AngII-induced medial thickening shows a transmedial gradient that is dominant in the outer media. This pathological gradient is consistent with the distribution of SHF-derived SMCs (Figure 1B) [27,32], suggesting the susceptibility of SHF-derived SMCs to AngII-induced pathologies. Since the gradient of medial thickening is observed in other TAA mouse models and human TAAs [23,32,51,52,53], SHF-derived SMCs may play an important role in the pathophysiology of TAAs. It will be fascinating to investigate the molecular mechanisms of how SHF-derived cells are involved in the transmedial gradient of medial pathologies in TAAs.

3.4. Other Aortic Diseases

Elastin is the major extracellular component of the aorta and a key determinant factor for aortic resilience [28]. Numerous studies have reported elastic fiber disruption as a key structural alteration in TAAs [66]. Nevertheless, genetic deletion of elastin did not cause TAA formation. Whole-body elastin deletion led to aortic stenosis by neointimal hyperplasia of SMCs in the proximal thoracic aorta [31,67,68]. Of note, elastin deletion in cells from either CNC- or SHF-derived cells also developed neointimal SMC hyperplasia (Table 1) [34]. Interestingly, the aortic neointima, despite being adjacent to the CNC-derived cells, is predominantly composed of SHF-lineage cells.

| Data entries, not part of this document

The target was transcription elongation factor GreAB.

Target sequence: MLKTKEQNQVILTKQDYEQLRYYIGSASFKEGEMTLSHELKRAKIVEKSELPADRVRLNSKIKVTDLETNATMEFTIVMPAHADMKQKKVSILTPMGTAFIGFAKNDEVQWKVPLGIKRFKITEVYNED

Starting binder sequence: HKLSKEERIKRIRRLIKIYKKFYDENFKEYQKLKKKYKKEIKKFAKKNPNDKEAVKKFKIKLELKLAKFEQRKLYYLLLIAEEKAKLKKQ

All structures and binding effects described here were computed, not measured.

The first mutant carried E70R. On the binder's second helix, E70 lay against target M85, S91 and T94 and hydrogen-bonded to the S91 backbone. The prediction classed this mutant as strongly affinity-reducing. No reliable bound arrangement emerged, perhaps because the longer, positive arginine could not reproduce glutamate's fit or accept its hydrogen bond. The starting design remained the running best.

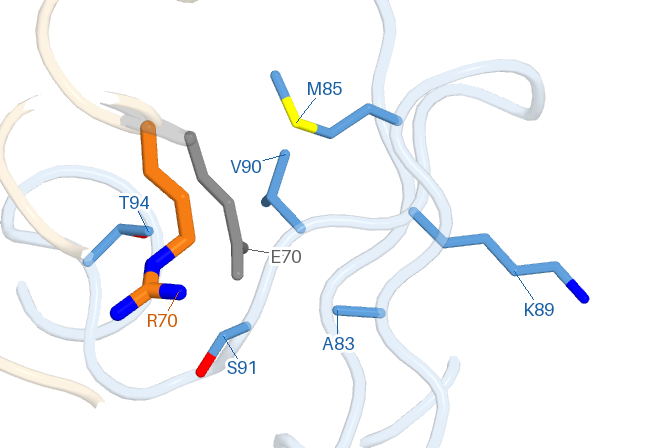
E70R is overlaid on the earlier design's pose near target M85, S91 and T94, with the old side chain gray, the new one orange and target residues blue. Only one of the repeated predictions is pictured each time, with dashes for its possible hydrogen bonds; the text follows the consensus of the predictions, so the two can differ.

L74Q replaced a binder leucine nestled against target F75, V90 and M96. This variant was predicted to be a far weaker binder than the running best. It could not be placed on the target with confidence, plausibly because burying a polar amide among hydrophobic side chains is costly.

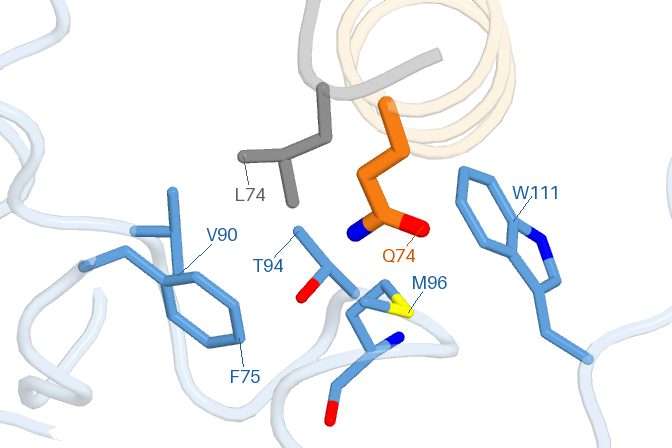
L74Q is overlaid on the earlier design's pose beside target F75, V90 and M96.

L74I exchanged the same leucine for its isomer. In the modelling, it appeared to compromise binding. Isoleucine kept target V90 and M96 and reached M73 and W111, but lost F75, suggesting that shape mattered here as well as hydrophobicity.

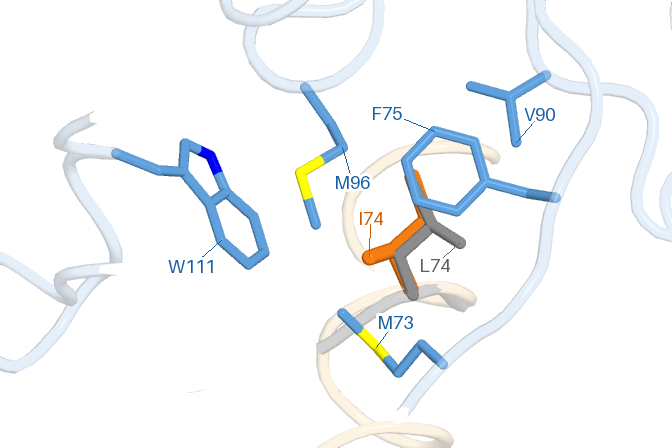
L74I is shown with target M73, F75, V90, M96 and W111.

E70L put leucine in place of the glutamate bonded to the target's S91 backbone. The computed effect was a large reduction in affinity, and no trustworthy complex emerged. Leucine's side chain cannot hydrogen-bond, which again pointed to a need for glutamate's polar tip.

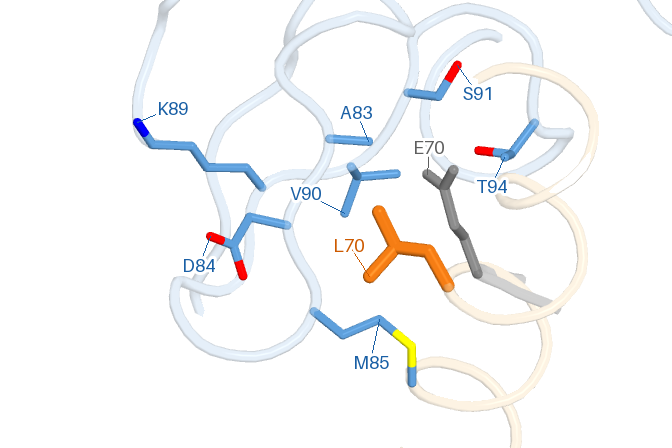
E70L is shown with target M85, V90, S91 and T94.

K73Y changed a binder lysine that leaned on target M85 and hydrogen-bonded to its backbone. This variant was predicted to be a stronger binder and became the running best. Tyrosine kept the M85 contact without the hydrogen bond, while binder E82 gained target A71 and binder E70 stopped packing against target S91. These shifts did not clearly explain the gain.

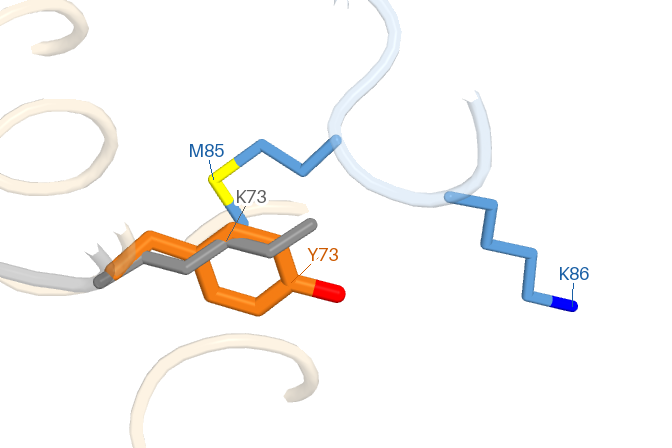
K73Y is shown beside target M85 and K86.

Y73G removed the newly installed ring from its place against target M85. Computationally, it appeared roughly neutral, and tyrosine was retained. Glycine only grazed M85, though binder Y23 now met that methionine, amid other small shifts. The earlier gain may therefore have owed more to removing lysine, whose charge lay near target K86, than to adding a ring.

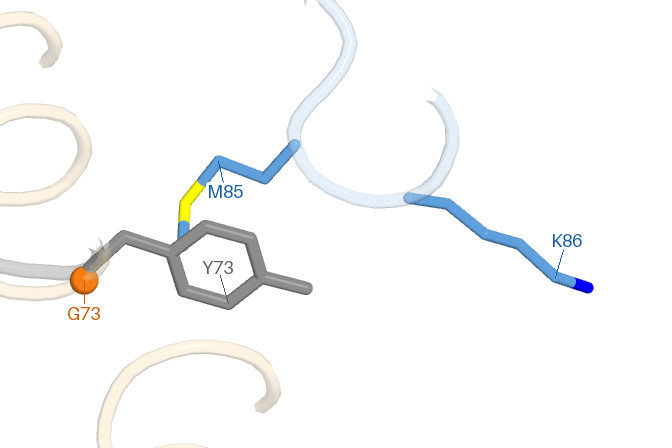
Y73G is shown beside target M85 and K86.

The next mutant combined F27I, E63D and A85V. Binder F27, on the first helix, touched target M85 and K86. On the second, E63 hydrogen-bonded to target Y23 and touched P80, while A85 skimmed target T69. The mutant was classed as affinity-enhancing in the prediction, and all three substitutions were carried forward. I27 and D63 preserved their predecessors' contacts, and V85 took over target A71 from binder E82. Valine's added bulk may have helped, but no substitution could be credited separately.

CNC- and SHF-derived cells contribute to aortic valve development in addition to the proximal thoracic aorta [69]. Lineage tracking studies using Wnt1 and Nkx2.5 promotors revealed that right- and left-coronary leaflets are primarily composed of CNC-derived cells, whereas the non-coronary leaflet is derived from the SHF. These origins are associated with the pathophysiology of BAV [70]. CNC-specific Krox20 deletion leads to BAV with the fusion of non- and right-coronary leaflets [71]. Although lesions of valve fusion and the incidence of BAV vary by genes, SHF-specific deficiency of Gata6, Vangl2, Jag1, or Mib1 also displays BAV in mice [72,73,74].

Vascular Ehlers-Danlos syndrome (vEDS) is an autosomal dominant disorder caused by genetic mutations in COL3A1 [75]. Similar to MFS and LDS, vEDS also shows the regional specificity of TAAs that the proximal thoracic region is dominant for aneurysm formation [13,76]. Although preclinical investigation of vEDS was restricted by the lack of animal models, a recent study established a mouse model that mimics multiple facets of vEDS [77]. Thus, it would be interesting to explore the contribution of SMC origins to vEDS-induced TAAs.

4. Summary

CNC- and SHF-derived SMCs reside in distinct locations of the proximal thoracic aorta. Multiple studies have uncovered embryonic origin-specific mechanisms in aortic diseases, including TAAs. However, CNC- and SHF-derived cells demonstrate distinct properties in different regions and diseases, which has painted a complex landscape for origin-specific mechanisms in aortic diseases. Since TAAs are mediated by complex mechanisms, including the alterations in the extracellular matrix, mechano-transduction, and SMC functions [78,79,80,81], it is important to continue efforts to understand the divergent behaviors of embryonic origins in the pathophysiology of TAAs.